SUPPLIED MATERIAL:
Segment Open

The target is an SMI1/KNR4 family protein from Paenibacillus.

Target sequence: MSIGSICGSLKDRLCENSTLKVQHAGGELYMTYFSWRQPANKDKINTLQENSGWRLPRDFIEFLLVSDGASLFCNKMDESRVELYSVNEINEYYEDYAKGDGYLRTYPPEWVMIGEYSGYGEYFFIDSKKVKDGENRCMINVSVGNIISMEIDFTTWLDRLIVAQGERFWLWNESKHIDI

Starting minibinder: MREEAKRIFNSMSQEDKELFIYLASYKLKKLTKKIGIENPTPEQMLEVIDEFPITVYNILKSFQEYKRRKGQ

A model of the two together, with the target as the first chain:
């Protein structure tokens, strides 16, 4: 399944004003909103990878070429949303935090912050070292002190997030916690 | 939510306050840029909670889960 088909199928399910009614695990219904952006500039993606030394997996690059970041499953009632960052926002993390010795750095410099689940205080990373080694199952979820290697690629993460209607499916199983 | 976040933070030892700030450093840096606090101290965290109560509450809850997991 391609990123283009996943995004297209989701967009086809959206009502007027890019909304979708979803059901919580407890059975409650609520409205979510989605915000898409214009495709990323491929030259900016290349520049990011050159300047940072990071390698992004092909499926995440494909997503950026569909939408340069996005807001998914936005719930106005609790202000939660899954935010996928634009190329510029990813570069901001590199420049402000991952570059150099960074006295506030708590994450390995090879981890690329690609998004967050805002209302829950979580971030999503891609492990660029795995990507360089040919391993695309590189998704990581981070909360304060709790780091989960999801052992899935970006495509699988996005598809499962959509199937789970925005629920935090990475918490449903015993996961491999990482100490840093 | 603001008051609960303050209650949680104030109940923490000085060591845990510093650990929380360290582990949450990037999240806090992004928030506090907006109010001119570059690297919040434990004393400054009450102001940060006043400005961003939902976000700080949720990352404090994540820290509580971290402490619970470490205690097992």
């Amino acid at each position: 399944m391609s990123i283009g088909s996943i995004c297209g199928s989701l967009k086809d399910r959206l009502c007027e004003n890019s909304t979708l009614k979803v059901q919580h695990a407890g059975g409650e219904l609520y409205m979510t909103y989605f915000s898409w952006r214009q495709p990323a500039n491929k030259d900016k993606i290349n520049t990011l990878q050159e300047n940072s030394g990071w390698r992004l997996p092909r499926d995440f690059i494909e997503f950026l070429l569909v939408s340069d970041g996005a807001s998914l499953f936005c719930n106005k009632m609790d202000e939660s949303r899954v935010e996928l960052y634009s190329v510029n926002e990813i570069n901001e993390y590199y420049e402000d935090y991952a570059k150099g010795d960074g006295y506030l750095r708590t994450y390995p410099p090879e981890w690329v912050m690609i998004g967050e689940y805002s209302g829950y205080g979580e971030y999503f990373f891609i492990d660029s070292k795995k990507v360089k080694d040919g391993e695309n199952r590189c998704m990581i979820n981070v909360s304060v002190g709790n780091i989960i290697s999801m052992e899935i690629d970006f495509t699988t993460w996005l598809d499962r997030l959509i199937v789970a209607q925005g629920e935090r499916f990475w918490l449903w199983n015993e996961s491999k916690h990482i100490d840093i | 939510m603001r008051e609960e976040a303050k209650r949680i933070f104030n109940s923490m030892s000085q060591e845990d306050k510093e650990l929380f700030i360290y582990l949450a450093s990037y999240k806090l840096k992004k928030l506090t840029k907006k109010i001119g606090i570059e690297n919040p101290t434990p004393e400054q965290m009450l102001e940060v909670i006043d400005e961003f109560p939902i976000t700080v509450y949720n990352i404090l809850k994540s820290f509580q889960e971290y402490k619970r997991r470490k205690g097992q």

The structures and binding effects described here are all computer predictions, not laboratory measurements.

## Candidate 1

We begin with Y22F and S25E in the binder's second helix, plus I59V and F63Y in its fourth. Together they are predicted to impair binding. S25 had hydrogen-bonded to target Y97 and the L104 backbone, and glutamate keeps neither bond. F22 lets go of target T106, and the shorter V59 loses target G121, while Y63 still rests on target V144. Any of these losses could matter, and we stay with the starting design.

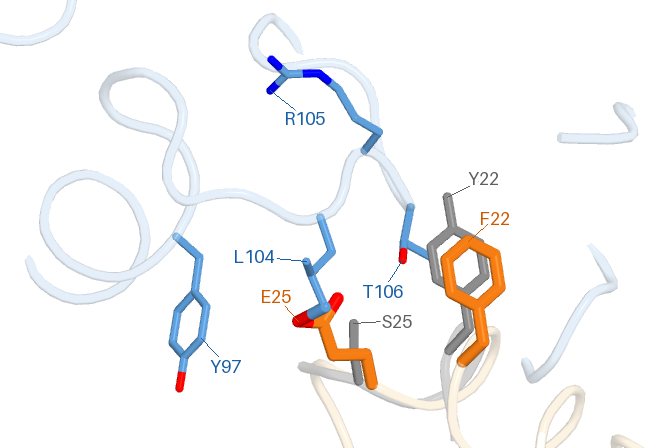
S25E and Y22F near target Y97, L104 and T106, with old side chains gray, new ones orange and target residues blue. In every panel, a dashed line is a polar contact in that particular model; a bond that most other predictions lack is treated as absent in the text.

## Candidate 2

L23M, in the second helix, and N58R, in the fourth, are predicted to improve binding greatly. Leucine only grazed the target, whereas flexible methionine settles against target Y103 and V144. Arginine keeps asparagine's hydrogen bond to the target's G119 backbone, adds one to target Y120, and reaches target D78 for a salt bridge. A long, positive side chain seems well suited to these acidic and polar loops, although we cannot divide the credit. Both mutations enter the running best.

Segment Closed

TASK STATEMENT:
The lines to retype run from the start of the entries through the line containing "A model of the"; reproduce them exactly and add nothing.

SOLUTION FOR THIS PROBLEM:
The target is an SMI1/KNR4 family protein from Paenibacillus.

Target sequence: MSIGSICGSLKDRLCENSTLKVQHAGGELYMTYFSWRQPANKDKINTLQENSGWRLPRDFIEFLLVSDGASLFCNKMDESRVELYSVNEINEYYEDYAKGDGYLRTYPPEWVMIGEYSGYGEYFFIDSKKVKDGENRCMINVSVGNIISMEIDFTTWLDRLIVAQGERFWLWNESKHIDI

Starting minibinder: MREEAKRIFNSMSQEDKELFIYLASYKLKKLTKKIGIENPTPEQMLEVIDEFPITVYNILKSFQEYKRRKGQ

A model of the two together, with the target as the first chain:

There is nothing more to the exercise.